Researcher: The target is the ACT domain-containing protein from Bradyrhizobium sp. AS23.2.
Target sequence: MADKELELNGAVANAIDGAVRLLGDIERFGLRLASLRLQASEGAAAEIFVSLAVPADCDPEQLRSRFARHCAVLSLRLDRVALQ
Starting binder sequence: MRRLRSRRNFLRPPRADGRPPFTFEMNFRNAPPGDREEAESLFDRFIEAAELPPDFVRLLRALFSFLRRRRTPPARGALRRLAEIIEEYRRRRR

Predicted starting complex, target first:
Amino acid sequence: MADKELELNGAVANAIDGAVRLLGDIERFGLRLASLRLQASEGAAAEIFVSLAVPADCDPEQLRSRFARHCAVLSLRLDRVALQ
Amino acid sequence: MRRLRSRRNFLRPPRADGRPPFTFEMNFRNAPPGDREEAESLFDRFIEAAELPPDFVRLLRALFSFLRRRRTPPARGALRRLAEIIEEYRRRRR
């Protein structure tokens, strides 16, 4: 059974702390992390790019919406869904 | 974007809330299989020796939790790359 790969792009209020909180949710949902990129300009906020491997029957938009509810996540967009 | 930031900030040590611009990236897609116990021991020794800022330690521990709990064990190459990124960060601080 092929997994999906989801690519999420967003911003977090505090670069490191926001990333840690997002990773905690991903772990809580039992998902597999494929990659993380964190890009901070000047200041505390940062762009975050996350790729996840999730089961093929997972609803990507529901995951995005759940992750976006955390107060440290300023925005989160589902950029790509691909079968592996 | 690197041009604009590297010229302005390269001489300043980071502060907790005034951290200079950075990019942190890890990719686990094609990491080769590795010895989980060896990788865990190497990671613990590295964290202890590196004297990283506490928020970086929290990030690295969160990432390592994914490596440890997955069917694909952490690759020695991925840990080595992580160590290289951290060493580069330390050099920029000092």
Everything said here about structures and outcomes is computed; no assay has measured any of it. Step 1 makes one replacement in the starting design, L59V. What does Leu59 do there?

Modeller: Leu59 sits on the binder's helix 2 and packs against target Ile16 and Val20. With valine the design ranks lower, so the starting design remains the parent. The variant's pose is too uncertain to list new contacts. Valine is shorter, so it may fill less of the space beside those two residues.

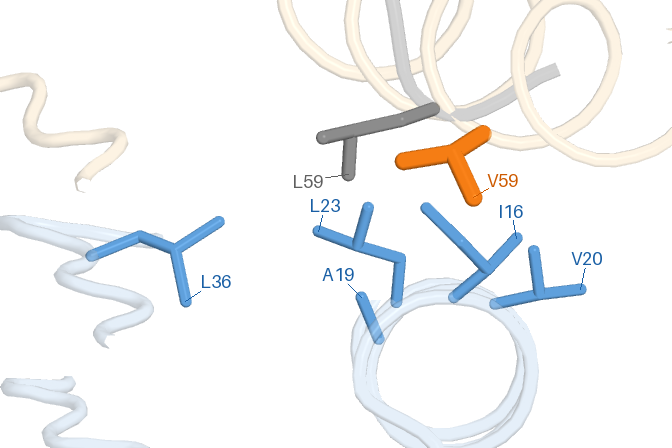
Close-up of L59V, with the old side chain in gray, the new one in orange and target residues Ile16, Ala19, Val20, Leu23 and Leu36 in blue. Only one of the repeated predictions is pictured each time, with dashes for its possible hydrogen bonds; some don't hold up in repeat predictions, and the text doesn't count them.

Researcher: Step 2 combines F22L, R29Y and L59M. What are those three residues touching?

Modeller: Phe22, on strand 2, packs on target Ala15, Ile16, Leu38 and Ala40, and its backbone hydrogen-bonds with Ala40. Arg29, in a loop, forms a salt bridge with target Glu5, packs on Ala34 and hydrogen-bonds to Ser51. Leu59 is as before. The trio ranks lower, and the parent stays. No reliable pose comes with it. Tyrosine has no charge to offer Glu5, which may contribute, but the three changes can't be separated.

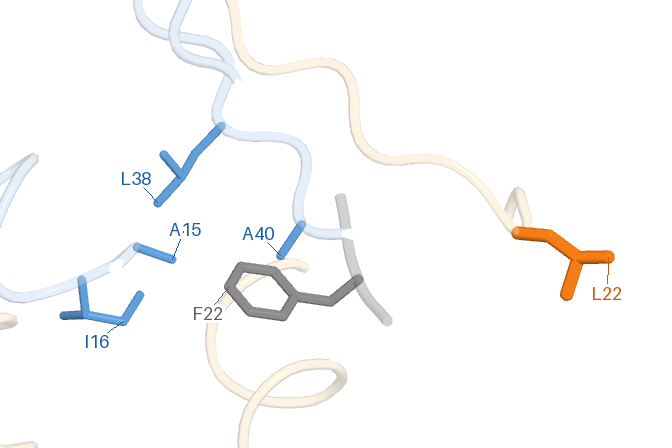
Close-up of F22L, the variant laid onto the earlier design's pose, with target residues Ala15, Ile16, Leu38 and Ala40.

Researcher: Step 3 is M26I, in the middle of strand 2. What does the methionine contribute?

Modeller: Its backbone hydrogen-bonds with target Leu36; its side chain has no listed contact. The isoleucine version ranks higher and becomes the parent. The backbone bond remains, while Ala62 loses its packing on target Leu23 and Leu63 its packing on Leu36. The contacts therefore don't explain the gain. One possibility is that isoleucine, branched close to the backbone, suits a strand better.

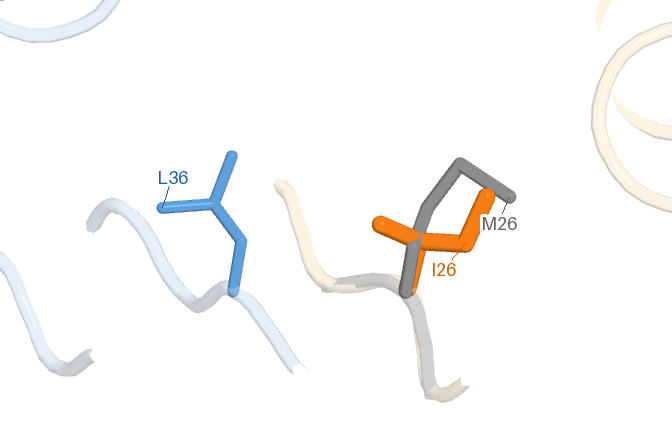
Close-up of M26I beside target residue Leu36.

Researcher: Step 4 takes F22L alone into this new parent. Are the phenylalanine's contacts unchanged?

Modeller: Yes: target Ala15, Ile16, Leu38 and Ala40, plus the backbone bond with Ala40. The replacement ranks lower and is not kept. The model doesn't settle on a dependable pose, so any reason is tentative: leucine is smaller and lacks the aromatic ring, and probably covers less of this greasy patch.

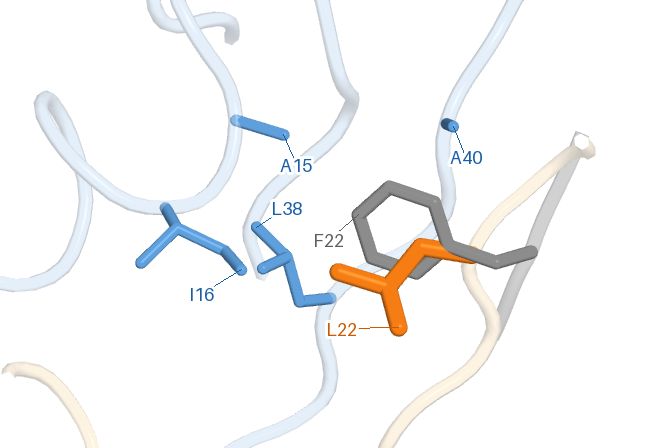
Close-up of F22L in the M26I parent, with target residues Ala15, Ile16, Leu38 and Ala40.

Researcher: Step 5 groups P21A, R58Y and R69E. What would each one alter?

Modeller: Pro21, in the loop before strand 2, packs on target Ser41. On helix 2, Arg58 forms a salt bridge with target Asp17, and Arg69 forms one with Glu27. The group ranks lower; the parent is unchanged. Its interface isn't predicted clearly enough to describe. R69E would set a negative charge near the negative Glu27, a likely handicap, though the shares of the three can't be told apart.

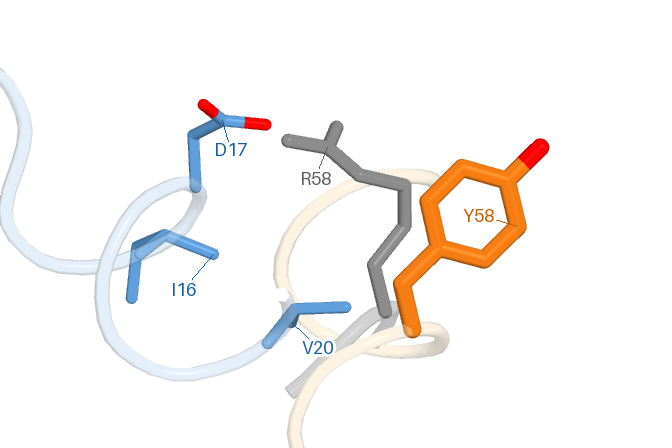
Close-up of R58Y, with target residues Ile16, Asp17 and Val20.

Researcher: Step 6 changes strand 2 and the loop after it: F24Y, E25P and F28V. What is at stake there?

* * * * * * *

Would you restate exactly the lines of the material above, from its opening line through the line with "Predicted starting complex, target", and output only those?

Researcher: The target is the ACT domain-containing protein from Bradyrhizobium sp. AS23.2.
Target sequence: MADKELELNGAVANAIDGAVRLLGDIERFGLRLASLRLQASEGAAAEIFVSLAVPADCDPEQLRSRFARHCAVLSLRLDRVALQ
Starting binder sequence: MRRLRSRRNFLRPPRADGRPPFTFEMNFRNAPPGDREEAESLFDRFIEAAELPPDFVRLLRALFSFLRRRRTPPARGALRRLAEIIEEYRRRRR

Predicted starting complex, target first:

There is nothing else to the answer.